If the world keeps going on the path it's on, people that can actual do stuff and fix stuff will be in the highest demand. JMO
my girlfriend works as a mental health therapist, with a large part of her clients being teenagers. One of the most common complaints she gets is that kids are pressured to figure out what they are supposed to do with their lives before they even know what life’s about. Her personally, she was forced to go to college and ended up loving it. But even she agrees it isnt for everyone. I personally think that making such a big decision and taking on that debt/payments/responsibility is best reserved for a few more years down the road. I’ll roughly quote my dad and one of my childhood mentors: “before you make a decision you can’t take back, learn a trade. You can make some good money while deciding if college/dream job is right for you, and you’ll always have that trade to fall back on.” My childhood mentor is more or less a lifelong cop, but is also a rancher and welder. When he wasn’t making enough cash, was on admin leave, wot whatever, he was still able to put food on the table and advance through life. For me personally, I became a heavy equipment mechanic. Never went to school, never went to votech. Whether employed by a company or not, I made good money. My best year so far I cleared $130k, not bad for a guy who almost didn’t graduate high school. But with trades the biggest part of succeeding is having a strong work ethic and a desire to get on top. I’ll be 33 this year, and after losing my job at the start of COVID, I’m changing careers. Over time I have accumulated the skills and connections to make that possible, and not only will I always be able to fall back on turning wrenches to keep my family fed, but I also learned a lot about myself in the process. None of that time was lost.

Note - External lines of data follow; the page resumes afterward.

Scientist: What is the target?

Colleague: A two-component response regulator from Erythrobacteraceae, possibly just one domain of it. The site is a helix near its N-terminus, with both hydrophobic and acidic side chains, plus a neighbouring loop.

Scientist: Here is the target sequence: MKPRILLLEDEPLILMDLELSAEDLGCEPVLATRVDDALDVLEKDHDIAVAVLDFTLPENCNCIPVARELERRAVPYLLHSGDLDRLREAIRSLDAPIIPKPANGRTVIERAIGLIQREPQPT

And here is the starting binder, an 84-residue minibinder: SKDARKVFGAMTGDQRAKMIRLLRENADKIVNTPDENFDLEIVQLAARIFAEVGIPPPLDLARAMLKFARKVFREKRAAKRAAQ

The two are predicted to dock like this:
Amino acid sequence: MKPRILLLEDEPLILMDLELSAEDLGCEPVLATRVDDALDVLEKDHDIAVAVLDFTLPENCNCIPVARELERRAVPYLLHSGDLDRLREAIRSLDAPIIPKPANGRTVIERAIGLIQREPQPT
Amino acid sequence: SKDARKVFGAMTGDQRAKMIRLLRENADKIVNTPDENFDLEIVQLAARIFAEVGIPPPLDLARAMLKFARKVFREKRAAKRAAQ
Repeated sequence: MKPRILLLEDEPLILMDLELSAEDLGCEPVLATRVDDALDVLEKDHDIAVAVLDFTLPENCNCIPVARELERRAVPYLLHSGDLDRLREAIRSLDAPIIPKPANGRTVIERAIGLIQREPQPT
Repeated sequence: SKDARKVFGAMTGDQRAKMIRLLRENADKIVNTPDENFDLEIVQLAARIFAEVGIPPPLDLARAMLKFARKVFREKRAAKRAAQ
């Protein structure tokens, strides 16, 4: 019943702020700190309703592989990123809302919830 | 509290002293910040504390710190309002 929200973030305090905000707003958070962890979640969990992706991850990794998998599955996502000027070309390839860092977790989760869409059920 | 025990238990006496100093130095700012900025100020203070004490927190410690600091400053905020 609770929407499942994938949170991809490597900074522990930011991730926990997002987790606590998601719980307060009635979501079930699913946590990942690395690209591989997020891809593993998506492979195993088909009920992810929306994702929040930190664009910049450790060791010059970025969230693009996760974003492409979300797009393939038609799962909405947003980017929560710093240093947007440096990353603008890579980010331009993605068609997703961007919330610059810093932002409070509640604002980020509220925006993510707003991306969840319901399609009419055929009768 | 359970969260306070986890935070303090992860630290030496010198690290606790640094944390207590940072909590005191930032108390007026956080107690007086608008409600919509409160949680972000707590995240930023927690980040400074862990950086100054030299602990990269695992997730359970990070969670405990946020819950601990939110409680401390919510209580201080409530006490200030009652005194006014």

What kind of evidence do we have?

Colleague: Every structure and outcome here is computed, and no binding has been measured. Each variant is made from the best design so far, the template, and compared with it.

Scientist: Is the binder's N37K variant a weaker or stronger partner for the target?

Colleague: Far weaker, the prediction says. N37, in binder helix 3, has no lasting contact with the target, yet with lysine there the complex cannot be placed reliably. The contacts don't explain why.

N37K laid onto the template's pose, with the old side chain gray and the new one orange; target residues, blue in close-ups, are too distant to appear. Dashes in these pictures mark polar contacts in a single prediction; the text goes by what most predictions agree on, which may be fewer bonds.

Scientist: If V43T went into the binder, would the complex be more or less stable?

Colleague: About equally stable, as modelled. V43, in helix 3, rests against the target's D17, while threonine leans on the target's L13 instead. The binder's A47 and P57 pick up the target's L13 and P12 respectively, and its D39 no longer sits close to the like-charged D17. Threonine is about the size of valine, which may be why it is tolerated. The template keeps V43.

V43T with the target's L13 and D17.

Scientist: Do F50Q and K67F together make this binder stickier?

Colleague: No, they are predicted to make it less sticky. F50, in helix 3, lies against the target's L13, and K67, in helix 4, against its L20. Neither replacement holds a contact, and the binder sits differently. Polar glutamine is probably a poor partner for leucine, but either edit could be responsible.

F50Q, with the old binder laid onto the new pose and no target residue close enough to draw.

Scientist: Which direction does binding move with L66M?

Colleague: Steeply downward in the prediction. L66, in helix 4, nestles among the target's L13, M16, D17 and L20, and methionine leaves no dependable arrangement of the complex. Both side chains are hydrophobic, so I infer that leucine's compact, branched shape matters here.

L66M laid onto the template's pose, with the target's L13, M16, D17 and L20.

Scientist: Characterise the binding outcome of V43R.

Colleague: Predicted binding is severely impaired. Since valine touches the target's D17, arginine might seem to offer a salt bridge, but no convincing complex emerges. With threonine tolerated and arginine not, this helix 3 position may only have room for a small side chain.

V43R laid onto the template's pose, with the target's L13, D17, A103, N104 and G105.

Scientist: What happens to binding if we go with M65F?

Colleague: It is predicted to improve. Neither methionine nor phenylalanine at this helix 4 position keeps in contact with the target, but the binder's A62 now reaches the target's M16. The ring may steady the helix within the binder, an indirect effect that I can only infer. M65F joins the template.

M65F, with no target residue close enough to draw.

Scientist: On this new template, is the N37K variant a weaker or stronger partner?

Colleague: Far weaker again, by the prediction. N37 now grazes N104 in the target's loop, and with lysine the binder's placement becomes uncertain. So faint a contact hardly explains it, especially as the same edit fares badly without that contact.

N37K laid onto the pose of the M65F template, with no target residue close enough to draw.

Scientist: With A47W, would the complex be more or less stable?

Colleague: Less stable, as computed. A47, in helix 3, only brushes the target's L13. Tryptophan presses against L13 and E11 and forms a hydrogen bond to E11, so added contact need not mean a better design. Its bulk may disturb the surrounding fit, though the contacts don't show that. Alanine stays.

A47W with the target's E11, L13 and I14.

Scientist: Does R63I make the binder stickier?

Also, in terms of learning a trade, specifically my trade: votech is ok, most places just want experience. A good route for a kid getting out of school is to get on somewhere washing equipment, working the parts dept, working the warehouse, etc. go to school in the meantime and learn. After a year or two with a little luck you’re in the running to start turning wrenches, running wire, welding, or whatever. Another way to jumpstart things is learning a trade in the military. Trade employers love that stuff, and it not only sets you apart, but you can have you school paid for and benefits after you get out. That’s what I did, and even with a career change, my experiences and benefits from the military are helping me immensely.